◆ The problem
From the material below, set down exactly the lines that run from the one containing "## Mutant 8: Tyr70Leu" to the one containing "## Mutant 10: Ala73Val", minus the pictures.

══════════

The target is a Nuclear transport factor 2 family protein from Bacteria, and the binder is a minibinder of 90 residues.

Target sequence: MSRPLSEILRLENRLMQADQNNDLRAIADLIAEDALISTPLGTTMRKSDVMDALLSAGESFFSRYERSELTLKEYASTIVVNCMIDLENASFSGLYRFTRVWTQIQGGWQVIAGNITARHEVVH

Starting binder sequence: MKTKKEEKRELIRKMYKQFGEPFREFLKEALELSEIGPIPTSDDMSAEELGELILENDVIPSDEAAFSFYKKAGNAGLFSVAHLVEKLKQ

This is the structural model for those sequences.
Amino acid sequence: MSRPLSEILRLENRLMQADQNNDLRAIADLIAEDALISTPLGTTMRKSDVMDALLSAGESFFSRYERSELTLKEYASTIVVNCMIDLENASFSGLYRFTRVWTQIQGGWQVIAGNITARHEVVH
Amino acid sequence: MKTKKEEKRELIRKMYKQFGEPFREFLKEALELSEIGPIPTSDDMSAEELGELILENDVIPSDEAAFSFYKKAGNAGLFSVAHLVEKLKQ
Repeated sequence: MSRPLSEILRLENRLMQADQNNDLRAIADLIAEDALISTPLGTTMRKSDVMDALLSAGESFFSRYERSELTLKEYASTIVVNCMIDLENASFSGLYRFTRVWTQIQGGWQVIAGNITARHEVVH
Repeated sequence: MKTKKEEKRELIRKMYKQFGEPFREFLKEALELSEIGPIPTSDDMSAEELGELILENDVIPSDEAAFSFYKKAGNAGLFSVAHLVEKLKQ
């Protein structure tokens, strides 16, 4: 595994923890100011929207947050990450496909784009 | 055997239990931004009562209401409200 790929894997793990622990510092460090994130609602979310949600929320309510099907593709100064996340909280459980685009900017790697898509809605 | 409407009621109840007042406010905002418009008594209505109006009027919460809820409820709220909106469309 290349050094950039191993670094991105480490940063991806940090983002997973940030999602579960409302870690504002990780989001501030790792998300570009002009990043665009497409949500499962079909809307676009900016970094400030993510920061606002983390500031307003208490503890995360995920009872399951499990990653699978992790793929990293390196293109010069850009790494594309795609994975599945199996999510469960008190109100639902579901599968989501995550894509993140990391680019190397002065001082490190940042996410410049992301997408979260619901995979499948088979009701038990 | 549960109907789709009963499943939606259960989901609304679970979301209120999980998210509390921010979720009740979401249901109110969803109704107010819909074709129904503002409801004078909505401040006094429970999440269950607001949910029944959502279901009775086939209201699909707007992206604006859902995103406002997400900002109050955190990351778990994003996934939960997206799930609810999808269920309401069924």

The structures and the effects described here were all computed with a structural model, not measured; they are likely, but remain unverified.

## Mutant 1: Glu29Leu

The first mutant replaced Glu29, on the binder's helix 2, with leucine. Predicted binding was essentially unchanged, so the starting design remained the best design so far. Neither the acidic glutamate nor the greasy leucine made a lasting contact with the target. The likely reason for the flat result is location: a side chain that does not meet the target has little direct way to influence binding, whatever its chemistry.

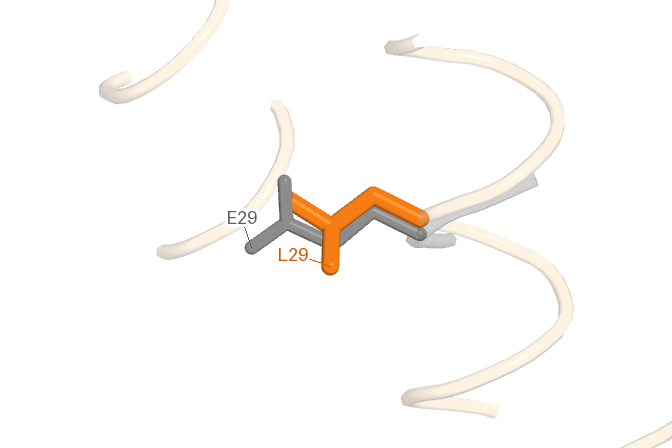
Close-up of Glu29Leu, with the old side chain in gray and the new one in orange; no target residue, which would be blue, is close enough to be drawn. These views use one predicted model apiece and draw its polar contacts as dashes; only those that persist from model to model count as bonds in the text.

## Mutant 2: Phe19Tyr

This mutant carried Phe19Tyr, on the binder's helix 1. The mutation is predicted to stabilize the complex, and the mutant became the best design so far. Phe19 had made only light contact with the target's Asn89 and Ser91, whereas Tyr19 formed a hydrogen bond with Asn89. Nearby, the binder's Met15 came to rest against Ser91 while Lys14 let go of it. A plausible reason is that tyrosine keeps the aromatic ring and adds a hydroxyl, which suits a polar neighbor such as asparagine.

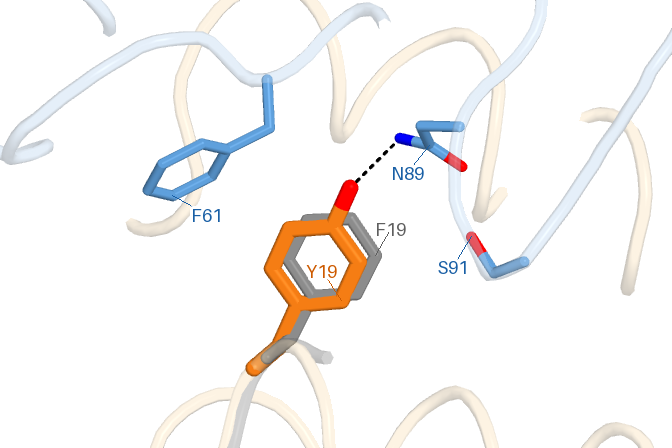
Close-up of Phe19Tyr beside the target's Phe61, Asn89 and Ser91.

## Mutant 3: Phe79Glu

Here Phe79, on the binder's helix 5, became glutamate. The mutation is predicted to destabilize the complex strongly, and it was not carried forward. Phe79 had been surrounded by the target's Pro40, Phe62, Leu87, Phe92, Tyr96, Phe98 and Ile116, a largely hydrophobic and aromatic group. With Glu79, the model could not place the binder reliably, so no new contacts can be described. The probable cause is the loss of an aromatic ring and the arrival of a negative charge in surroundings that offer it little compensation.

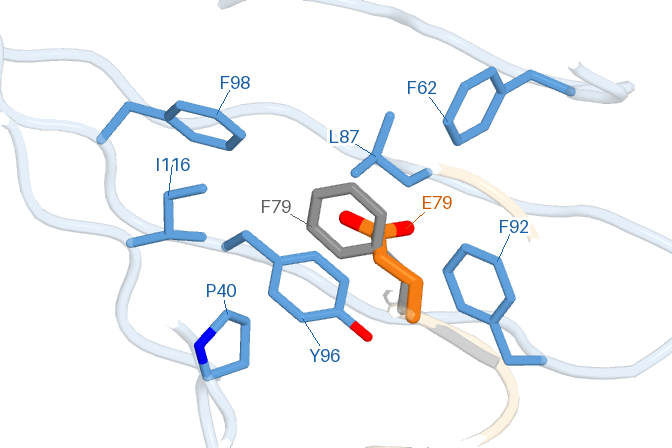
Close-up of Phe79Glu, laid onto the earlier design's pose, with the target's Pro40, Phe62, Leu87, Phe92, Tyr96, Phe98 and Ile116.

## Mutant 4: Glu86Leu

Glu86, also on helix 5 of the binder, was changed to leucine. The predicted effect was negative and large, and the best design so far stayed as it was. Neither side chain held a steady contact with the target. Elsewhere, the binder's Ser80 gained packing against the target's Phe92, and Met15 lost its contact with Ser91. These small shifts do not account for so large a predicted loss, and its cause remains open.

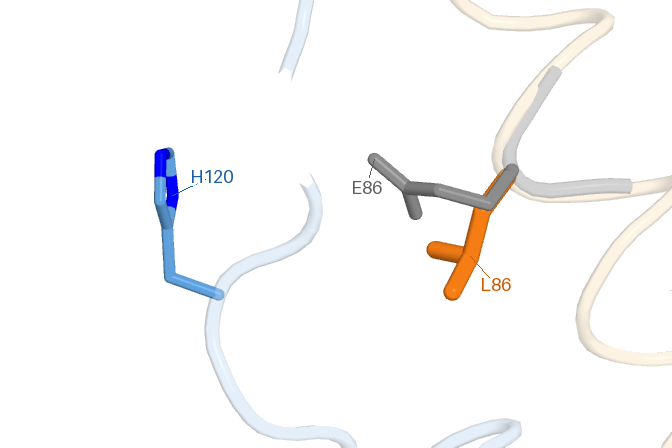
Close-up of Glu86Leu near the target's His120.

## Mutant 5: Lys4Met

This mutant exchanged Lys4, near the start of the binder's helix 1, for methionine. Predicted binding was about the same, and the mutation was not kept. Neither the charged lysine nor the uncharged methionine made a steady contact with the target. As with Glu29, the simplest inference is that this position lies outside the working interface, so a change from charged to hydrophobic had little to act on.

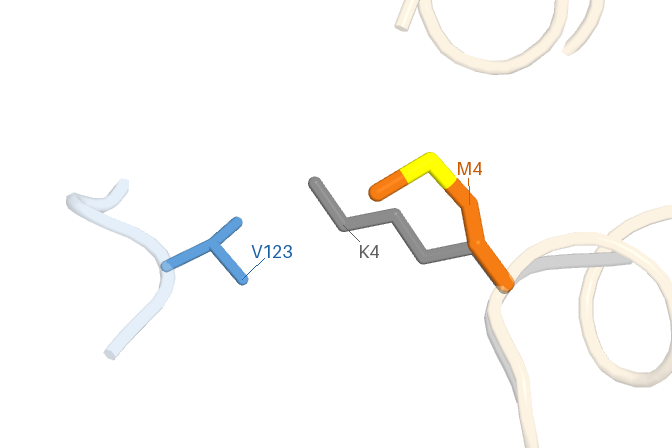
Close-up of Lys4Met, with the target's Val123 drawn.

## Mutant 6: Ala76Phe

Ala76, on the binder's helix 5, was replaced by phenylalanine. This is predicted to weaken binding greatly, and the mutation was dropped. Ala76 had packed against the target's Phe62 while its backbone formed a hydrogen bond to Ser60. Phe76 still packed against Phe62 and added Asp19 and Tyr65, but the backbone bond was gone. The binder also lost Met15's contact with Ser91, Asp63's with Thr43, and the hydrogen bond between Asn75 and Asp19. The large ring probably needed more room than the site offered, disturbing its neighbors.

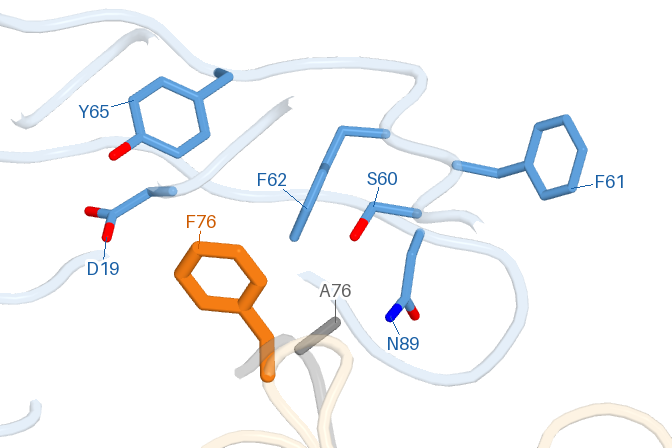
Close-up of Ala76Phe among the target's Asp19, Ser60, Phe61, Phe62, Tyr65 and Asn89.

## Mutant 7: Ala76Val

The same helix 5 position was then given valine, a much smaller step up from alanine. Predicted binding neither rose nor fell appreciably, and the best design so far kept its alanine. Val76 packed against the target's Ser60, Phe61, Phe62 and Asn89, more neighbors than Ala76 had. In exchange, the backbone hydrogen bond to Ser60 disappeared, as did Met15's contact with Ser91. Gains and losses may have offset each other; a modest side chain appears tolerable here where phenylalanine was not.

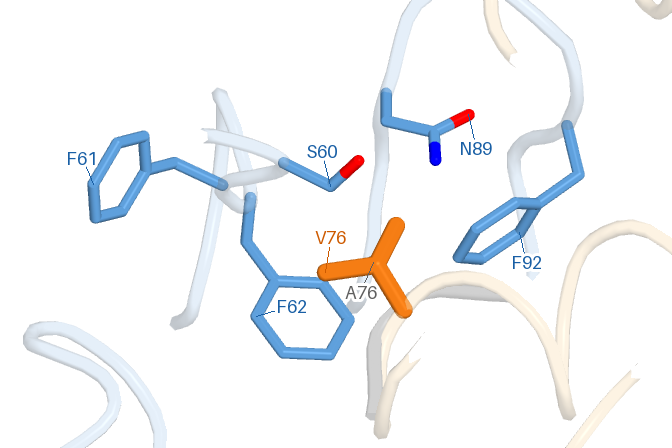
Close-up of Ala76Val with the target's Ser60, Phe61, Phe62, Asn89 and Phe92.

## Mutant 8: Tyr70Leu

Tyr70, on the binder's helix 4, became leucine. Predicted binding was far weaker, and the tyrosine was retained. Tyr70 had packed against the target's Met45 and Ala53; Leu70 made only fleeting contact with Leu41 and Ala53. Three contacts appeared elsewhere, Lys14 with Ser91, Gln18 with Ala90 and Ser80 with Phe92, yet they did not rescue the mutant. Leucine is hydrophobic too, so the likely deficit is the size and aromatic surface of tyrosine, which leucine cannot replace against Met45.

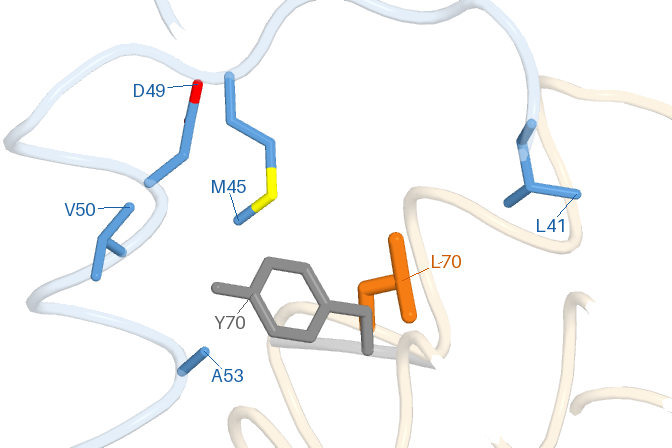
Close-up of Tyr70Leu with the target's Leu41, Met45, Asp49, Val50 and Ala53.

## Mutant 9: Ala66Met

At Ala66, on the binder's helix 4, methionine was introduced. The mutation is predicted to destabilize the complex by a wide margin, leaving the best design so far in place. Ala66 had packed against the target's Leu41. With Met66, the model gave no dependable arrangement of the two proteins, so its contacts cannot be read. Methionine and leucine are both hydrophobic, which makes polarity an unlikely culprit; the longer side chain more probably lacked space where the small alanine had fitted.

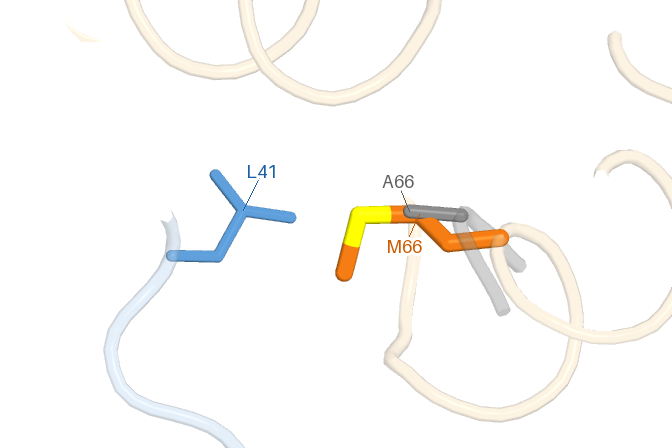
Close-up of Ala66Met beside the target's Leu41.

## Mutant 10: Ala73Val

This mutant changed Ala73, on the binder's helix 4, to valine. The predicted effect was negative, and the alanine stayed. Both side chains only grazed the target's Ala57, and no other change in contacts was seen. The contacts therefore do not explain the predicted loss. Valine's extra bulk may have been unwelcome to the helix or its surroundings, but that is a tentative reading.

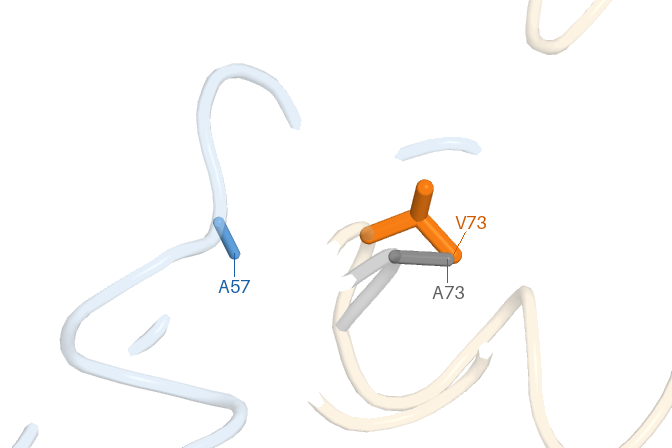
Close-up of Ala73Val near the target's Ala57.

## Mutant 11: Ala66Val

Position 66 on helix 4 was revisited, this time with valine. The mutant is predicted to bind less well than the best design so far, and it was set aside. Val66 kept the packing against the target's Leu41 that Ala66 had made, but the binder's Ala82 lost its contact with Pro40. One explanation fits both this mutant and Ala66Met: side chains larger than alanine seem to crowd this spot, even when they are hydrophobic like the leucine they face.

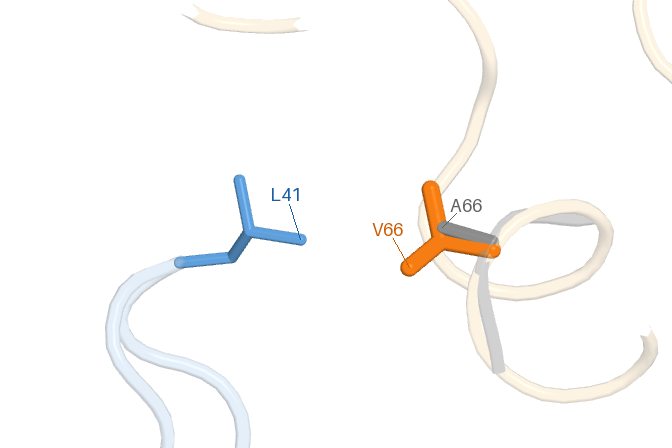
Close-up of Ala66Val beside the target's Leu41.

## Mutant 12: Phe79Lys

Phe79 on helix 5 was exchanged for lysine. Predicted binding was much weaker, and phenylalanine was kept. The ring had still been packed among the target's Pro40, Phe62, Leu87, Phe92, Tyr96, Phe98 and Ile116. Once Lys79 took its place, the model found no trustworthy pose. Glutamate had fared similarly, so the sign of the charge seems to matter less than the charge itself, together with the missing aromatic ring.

══════════

◆ Result of the task
## Mutant 8: Tyr70Leu

Tyr70, on the binder's helix 4, became leucine. Predicted binding was far weaker, and the tyrosine was retained. Tyr70 had packed against the target's Met45 and Ala53; Leu70 made only fleeting contact with Leu41 and Ala53. Three contacts appeared elsewhere, Lys14 with Ser91, Gln18 with Ala90 and Ser80 with Phe92, yet they did not rescue the mutant. Leucine is hydrophobic too, so the likely deficit is the size and aromatic surface of tyrosine, which leucine cannot replace against Met45.

Close-up of Tyr70Leu with the target's Leu41, Met45, Asp49, Val50 and Ala53.

## Mutant 9: Ala66Met

At Ala66, on the binder's helix 4, methionine was introduced. The mutation is predicted to destabilize the complex by a wide margin, leaving the best design so far in place. Ala66 had packed against the target's Leu41. With Met66, the model gave no dependable arrangement of the two proteins, so its contacts cannot be read. Methionine and leucine are both hydrophobic, which makes polarity an unlikely culprit; the longer side chain more probably lacked space where the small alanine had fitted.

Close-up of Ala66Met beside the target's Leu41.

## Mutant 10: Ala73Val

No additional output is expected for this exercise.